Could you return, exactly as written, only the lines from the one holding "Tyrosine 15 to glutamine near" through the final line of the records below?

━━ Recorded data ━━

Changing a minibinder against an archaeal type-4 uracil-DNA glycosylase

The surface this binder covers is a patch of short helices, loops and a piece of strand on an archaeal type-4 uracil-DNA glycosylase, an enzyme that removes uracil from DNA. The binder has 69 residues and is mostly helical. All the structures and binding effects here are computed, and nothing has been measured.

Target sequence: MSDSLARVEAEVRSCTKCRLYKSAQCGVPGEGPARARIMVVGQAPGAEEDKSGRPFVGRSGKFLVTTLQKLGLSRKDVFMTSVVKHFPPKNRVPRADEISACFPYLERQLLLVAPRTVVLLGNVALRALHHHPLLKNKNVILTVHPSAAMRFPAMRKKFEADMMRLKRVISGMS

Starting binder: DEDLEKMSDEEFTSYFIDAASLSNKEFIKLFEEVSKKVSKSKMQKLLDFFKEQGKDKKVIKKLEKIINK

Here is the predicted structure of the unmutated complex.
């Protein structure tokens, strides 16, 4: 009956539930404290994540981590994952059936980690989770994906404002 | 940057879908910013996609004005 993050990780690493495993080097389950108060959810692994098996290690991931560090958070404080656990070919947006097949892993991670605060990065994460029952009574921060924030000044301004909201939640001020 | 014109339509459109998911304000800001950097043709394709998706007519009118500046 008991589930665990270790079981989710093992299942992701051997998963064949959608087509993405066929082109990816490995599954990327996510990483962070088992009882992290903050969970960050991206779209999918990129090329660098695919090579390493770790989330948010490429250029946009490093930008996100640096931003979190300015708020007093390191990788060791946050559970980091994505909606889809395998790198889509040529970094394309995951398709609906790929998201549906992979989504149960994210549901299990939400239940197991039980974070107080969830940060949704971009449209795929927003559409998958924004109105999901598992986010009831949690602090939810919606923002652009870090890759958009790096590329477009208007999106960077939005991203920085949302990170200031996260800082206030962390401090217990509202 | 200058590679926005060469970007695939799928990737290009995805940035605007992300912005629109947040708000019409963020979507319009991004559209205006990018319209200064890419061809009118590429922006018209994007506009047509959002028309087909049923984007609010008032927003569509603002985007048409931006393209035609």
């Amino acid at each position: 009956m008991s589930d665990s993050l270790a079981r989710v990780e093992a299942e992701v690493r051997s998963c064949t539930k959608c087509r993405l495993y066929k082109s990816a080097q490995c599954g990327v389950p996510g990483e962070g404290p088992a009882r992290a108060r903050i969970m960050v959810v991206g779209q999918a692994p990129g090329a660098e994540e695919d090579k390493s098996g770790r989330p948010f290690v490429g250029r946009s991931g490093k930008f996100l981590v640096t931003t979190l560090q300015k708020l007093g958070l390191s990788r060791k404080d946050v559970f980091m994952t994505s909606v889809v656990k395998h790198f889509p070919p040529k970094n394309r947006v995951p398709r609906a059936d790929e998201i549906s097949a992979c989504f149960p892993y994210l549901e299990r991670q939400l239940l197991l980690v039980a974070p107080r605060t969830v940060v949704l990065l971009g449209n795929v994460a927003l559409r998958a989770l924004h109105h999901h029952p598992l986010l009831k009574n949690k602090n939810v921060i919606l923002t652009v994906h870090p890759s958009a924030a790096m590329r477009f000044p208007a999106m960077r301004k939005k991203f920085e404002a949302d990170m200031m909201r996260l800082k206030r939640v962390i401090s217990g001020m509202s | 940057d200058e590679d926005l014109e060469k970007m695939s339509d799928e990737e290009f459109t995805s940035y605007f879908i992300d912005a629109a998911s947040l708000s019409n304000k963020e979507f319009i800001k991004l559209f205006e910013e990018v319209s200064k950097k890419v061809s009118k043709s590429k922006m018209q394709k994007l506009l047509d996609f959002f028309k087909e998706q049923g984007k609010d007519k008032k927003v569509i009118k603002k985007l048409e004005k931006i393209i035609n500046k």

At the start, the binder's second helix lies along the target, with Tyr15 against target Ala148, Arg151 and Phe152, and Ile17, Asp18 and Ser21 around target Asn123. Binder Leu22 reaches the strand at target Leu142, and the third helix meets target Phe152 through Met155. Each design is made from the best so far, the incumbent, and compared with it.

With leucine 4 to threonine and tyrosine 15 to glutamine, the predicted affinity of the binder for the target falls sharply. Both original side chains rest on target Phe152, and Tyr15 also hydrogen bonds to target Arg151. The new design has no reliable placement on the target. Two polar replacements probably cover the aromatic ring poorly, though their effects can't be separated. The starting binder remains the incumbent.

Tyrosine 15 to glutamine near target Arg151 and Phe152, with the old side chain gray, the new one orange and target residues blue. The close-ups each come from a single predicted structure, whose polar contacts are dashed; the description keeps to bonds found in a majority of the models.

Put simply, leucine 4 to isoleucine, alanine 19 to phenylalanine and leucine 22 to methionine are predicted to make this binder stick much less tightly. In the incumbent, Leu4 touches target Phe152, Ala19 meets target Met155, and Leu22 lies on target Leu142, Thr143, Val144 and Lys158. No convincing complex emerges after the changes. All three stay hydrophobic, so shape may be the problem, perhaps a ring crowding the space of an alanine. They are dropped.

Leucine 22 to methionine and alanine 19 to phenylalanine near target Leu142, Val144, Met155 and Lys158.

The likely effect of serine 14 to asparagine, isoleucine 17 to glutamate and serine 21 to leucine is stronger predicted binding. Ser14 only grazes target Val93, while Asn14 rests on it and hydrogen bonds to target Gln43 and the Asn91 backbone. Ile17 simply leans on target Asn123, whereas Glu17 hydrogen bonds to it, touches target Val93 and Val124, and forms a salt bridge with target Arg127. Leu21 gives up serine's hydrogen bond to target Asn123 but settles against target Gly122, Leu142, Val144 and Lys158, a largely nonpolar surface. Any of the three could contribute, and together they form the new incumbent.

━━━

# Written answer:
Tyrosine 15 to glutamine near target Arg151 and Phe152, with the old side chain gray, the new one orange and target residues blue. The close-ups each come from a single predicted structure, whose polar contacts are dashed; the description keeps to bonds found in a majority of the models.

Put simply, leucine 4 to isoleucine, alanine 19 to phenylalanine and leucine 22 to methionine are predicted to make this binder stick much less tightly. In the incumbent, Leu4 touches target Phe152, Ala19 meets target Met155, and Leu22 lies on target Leu142, Thr143, Val144 and Lys158. No convincing complex emerges after the changes. All three stay hydrophobic, so shape may be the problem, perhaps a ring crowding the space of an alanine. They are dropped.

Leucine 22 to methionine and alanine 19 to phenylalanine near target Leu142, Val144, Met155 and Lys158.

The likely effect of serine 14 to asparagine, isoleucine 17 to glutamate and serine 21 to leucine is stronger predicted binding. Ser14 only grazes target Val93, while Asn14 rests on it and hydrogen bonds to target Gln43 and the Asn91 backbone. Ile17 simply leans on target Asn123, whereas Glu17 hydrogen bonds to it, touches target Val93 and Val124, and forms a salt bridge with target Arg127. Leu21 gives up serine's hydrogen bond to target Asn123 but settles against target Gly122, Leu142, Val144 and Lys158, a largely nonpolar surface. Any of the three could contribute, and together they form the new incumbent.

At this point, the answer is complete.